### Data for analysis:

----

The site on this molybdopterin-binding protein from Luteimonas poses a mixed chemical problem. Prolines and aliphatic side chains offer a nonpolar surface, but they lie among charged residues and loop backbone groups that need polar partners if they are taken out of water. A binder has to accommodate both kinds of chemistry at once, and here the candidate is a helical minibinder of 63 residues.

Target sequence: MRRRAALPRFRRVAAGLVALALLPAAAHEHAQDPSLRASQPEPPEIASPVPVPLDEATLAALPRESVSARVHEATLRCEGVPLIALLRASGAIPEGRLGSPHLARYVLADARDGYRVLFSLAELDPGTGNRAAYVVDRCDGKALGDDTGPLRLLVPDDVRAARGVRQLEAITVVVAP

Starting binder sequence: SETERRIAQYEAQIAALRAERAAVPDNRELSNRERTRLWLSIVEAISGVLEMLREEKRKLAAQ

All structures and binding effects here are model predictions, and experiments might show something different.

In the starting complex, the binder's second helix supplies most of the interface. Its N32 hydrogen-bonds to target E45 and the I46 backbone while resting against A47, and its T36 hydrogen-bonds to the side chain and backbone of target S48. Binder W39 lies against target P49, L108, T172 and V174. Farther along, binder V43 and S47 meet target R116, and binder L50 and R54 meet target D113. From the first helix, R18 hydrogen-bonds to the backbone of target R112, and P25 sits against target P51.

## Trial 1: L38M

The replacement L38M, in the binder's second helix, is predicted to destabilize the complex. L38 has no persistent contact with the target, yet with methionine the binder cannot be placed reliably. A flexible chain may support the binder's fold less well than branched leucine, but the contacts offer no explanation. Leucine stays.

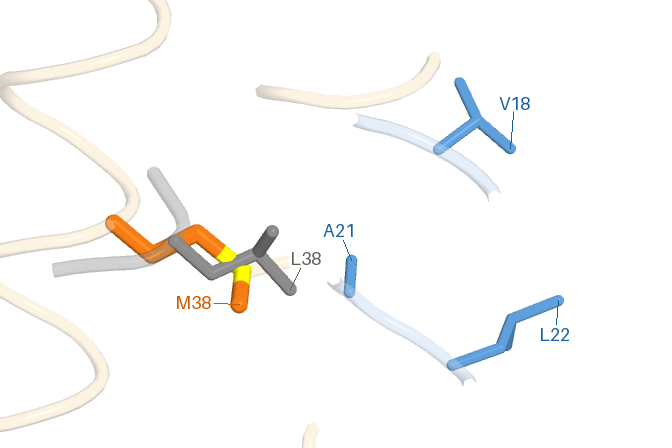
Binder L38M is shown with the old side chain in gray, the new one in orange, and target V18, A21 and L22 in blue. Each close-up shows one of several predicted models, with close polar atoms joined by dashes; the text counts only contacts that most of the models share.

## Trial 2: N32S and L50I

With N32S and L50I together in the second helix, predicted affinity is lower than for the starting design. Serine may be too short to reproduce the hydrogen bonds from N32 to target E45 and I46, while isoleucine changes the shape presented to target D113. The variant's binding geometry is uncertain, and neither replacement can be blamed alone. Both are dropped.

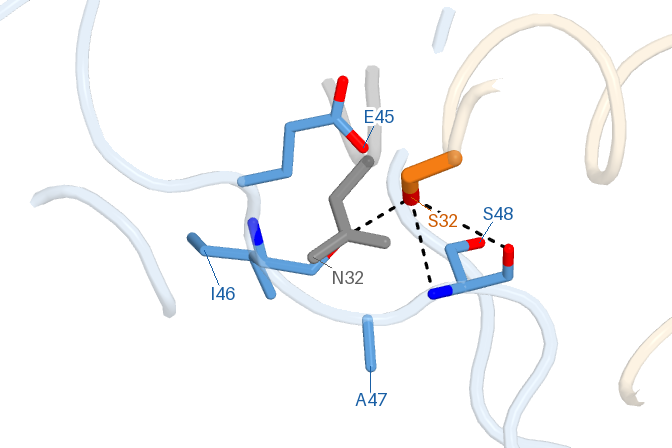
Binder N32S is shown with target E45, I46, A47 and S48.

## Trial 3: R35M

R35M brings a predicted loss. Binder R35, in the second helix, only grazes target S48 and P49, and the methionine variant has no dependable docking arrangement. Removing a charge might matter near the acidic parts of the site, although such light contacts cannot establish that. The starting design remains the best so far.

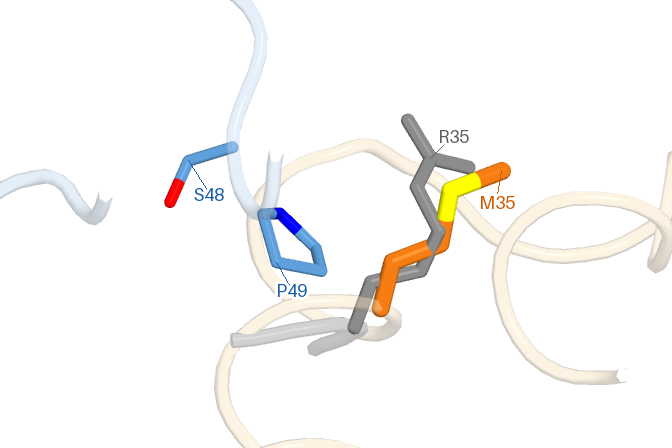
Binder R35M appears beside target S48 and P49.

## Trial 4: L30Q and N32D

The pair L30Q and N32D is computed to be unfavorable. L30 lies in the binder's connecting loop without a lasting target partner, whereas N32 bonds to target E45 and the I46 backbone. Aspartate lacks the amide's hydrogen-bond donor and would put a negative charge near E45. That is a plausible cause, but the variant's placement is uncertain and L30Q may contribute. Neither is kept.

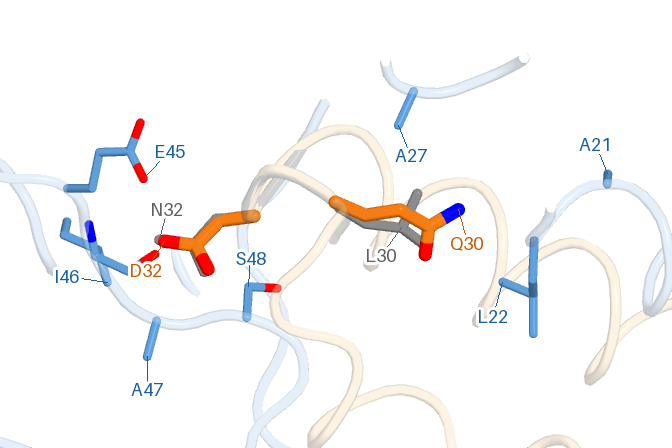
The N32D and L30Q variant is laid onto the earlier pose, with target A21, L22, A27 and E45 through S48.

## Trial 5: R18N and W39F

----

Wherever a line in the data above holds "design", copy that line.

With N32S and L50I together in the second helix, predicted affinity is lower than for the starting design. Serine may be too short to reproduce the hydrogen bonds from N32 to target E45 and I46, while isoleucine changes the shape presented to target D113. The variant's binding geometry is uncertain, and neither replacement can be blamed alone. Both are dropped.
R35M brings a predicted loss. Binder R35, in the second helix, only grazes target S48 and P49, and the methionine variant has no dependable docking arrangement. Removing a charge might matter near the acidic parts of the site, although such light contacts cannot establish that. The starting design remains the best so far.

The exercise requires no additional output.